== MATERIAL FOR THE TASK ==
- Opening Delimiter -

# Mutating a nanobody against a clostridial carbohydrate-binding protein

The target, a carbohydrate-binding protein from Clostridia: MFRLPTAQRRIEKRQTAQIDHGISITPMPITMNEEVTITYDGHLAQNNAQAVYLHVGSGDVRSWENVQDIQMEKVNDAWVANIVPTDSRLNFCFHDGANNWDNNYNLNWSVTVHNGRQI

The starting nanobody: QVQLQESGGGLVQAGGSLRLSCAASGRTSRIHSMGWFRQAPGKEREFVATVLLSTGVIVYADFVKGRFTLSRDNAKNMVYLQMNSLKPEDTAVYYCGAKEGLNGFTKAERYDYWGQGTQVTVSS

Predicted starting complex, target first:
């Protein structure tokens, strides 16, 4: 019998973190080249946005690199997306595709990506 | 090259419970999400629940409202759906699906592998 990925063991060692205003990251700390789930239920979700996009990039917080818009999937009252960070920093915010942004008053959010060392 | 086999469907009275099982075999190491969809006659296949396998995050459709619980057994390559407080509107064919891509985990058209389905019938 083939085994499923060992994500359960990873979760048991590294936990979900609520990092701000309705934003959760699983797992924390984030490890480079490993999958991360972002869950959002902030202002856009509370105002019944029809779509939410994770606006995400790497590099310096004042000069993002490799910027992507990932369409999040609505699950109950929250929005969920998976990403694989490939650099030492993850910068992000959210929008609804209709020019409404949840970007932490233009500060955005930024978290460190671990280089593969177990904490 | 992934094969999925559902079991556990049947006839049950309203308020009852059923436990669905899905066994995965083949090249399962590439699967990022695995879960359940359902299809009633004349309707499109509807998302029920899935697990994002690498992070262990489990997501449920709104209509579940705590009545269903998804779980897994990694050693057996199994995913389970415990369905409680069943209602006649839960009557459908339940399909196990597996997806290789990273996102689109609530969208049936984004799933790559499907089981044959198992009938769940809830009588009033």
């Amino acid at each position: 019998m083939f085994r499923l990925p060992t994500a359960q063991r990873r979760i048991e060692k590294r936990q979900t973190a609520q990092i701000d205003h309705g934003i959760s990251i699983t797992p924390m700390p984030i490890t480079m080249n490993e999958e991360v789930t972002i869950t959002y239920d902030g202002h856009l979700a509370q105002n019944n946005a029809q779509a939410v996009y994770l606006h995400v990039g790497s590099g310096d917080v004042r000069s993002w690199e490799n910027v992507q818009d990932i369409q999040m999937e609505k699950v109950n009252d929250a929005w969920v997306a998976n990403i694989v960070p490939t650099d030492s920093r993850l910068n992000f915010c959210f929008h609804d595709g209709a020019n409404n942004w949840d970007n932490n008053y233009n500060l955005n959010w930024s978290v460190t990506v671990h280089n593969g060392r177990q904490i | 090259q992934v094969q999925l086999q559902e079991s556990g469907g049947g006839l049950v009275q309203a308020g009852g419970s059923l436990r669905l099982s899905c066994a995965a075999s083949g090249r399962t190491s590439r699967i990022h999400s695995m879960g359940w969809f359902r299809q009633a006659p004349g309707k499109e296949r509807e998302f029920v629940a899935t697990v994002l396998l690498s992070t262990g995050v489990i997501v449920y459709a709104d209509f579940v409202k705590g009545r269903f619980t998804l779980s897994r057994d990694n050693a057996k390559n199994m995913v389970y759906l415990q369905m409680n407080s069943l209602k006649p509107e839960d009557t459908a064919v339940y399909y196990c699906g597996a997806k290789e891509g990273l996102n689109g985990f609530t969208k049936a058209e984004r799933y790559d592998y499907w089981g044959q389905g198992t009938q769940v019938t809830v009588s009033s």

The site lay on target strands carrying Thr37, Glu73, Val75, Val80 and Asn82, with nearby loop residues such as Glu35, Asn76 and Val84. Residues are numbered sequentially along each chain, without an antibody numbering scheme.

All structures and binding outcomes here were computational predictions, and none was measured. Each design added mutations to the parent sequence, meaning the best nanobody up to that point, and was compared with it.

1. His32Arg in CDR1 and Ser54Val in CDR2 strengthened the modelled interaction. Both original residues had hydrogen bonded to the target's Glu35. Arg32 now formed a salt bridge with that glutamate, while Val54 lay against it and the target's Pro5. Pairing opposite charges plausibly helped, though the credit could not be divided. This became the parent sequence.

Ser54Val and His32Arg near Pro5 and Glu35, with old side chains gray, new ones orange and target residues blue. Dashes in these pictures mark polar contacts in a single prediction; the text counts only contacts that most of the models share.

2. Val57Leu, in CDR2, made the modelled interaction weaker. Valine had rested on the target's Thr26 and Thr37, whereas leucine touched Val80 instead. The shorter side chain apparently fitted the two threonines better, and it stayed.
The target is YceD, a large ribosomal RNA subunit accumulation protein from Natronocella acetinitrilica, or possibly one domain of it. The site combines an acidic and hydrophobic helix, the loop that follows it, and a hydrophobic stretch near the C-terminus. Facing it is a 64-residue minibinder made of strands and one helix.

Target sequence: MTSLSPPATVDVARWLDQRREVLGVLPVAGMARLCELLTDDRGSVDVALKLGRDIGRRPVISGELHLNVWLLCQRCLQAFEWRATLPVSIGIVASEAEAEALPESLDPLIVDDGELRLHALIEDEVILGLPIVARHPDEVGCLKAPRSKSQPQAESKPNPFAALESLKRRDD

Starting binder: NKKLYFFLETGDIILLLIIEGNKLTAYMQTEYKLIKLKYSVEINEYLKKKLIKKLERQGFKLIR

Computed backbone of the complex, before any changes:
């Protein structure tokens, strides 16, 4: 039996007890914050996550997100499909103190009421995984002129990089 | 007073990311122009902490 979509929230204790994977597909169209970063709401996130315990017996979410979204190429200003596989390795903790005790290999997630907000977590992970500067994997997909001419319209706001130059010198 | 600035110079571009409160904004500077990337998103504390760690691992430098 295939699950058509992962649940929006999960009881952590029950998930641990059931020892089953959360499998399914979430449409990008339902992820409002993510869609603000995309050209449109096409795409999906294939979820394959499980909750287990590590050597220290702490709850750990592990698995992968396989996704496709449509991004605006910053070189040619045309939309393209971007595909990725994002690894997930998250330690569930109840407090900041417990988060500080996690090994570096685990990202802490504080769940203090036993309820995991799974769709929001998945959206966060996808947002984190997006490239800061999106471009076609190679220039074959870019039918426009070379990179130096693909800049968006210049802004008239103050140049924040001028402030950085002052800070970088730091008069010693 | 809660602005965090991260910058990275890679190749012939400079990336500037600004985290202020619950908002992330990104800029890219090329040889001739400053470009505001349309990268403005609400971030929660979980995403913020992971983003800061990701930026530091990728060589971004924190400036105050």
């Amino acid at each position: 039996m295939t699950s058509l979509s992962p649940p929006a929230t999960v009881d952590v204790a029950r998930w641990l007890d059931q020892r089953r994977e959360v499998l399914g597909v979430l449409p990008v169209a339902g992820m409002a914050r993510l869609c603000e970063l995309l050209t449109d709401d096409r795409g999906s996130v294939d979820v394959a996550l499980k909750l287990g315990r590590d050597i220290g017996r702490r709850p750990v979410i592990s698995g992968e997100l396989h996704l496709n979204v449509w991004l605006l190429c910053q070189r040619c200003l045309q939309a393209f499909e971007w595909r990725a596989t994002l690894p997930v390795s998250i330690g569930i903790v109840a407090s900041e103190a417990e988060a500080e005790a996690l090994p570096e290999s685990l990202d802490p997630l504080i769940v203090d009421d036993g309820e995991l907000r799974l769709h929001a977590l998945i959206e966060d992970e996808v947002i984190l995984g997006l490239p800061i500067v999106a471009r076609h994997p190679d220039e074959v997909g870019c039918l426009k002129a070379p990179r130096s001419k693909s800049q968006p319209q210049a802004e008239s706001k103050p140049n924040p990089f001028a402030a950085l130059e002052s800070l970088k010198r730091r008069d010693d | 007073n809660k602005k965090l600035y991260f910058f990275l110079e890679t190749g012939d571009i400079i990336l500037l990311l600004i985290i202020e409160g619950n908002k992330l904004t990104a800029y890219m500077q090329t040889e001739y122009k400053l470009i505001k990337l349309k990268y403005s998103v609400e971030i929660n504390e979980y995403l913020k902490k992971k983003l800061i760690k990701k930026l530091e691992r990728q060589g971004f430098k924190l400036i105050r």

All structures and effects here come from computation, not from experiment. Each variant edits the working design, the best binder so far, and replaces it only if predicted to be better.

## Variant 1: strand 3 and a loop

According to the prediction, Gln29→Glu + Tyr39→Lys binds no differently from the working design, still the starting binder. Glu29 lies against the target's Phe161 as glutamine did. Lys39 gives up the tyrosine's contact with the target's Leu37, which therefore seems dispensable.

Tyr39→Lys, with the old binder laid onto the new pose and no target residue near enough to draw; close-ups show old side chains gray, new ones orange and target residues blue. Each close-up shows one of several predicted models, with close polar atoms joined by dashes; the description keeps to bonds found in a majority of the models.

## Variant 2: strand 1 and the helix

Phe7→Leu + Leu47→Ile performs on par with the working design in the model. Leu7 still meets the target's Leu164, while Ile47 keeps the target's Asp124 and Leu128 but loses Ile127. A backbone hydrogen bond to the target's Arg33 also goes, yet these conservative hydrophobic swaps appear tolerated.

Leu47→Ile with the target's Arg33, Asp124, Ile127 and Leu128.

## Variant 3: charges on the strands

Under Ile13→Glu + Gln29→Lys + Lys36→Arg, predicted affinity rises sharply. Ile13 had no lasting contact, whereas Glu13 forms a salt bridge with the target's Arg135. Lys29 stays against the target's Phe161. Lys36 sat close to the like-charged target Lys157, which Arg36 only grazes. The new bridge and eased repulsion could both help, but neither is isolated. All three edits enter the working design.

- Closing Delimiter -

== WHAT THIS TASK INVOLVES ==
Please return only the lines above, starting at the line that has "2. Val57Leu, in" and ending at the line that has "The target is", keeping both and leaving each one unchanged.

== RESPONSE ==
2. Val57Leu, in CDR2, made the modelled interaction weaker. Valine had rested on the target's Thr26 and Thr37, whereas leucine touched Val80 instead. The shorter side chain apparently fitted the two threonines better, and it stayed.
The target is YceD, a large ribosomal RNA subunit accumulation protein from Natronocella acetinitrilica, or possibly one domain of it. The site combines an acidic and hydrophobic helix, the loop that follows it, and a hydrophobic stretch near the C-terminus. Facing it is a 64-residue minibinder made of strands and one helix.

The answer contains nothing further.